По его словам, итальянца пригласил в Польшу магнат Павел Чижовский, а оттуда Монти двинулся в Петербург. Что им руководило: интерес к экзотическим странам или желание сделать там карьеру? А может, в качестве карбонария он намеревался вступить в связь в Польше с интеллектуалом Лелевелем (позднее членом повстанческого Временного правительства Польши в 1830-1831 гг.), а в России – с князем Трубецким (позднее декабристом)?

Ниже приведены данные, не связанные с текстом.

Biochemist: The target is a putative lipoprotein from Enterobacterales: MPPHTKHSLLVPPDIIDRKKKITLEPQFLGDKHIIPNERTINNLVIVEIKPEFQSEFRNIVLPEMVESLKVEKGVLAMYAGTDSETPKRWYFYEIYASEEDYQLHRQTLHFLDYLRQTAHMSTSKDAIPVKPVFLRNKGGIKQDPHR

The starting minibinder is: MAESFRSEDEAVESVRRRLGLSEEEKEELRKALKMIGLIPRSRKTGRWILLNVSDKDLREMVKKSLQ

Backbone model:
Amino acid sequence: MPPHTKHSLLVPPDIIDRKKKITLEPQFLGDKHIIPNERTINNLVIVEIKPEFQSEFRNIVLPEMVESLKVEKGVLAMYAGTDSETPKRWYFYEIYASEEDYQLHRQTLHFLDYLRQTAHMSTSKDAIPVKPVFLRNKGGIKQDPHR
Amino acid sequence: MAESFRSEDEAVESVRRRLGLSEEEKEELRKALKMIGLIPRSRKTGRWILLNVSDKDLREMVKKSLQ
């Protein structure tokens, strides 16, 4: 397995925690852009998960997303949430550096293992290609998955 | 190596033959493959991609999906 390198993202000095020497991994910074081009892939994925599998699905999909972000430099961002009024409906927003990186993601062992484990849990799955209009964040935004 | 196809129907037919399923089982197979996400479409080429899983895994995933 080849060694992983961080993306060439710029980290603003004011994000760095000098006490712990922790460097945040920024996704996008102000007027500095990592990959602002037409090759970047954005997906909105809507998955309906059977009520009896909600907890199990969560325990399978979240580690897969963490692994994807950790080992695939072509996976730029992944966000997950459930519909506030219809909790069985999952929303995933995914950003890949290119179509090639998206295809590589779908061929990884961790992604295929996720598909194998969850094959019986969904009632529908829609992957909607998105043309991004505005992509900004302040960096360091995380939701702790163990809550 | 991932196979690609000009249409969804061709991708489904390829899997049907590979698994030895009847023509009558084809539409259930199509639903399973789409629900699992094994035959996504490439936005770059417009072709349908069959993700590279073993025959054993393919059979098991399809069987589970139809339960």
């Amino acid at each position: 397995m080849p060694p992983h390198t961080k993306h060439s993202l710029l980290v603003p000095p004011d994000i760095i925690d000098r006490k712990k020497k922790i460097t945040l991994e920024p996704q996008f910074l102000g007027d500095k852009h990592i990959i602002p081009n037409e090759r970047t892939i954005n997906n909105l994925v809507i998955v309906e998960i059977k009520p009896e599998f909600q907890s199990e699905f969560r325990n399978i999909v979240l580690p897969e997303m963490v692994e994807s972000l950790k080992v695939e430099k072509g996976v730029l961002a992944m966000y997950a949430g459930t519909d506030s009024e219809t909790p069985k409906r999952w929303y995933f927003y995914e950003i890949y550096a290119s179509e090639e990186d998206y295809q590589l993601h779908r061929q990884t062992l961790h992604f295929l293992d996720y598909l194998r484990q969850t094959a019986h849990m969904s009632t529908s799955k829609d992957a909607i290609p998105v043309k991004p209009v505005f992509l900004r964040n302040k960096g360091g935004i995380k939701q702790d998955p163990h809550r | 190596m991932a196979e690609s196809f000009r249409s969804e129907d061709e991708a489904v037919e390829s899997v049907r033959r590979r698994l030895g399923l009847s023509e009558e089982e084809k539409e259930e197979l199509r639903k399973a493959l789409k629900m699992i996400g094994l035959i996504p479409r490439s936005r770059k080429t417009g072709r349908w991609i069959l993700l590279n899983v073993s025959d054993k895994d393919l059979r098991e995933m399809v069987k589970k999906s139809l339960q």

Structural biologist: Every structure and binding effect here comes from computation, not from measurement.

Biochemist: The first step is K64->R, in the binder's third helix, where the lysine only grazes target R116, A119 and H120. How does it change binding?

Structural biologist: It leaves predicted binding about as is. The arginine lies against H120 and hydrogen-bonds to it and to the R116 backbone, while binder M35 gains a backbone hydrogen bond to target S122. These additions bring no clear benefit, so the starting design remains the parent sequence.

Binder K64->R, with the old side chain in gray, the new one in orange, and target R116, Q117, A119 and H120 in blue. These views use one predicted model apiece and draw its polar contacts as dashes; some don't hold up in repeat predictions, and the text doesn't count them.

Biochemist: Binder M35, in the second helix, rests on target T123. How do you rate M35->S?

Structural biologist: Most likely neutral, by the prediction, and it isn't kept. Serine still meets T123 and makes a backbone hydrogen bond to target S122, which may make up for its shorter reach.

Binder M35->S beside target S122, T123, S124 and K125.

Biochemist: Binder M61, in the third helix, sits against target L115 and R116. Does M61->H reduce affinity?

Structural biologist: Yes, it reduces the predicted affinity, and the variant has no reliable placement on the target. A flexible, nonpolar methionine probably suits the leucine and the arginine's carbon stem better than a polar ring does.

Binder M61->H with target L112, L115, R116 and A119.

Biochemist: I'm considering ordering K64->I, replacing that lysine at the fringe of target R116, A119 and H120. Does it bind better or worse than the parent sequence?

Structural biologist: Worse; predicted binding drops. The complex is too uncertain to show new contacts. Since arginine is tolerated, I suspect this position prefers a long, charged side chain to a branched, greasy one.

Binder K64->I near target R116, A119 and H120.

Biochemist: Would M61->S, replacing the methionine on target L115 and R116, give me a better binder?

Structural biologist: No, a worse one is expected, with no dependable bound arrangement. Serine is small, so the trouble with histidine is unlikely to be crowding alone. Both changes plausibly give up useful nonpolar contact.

Не исключено, что все эти ингредиенты сочетались. Думаем, однако, что экономические причины не были последними: в одном из петербургских писем к Себастьяно Чампи, от 15 февраля 1819 г., Монти пишет, что «вынужден уехать из моей страны, где мне дали так мало еды и так много советов». В своей книге о пребывании в России «Poliantea» (Лукка, 1829) пистойец убеждает читателя о вынужденном отъезде из Италии – ради революционного дела. Однако в том же письме к Чампи он намекает, что в Россию он последовал вслед за каким-то приглашением…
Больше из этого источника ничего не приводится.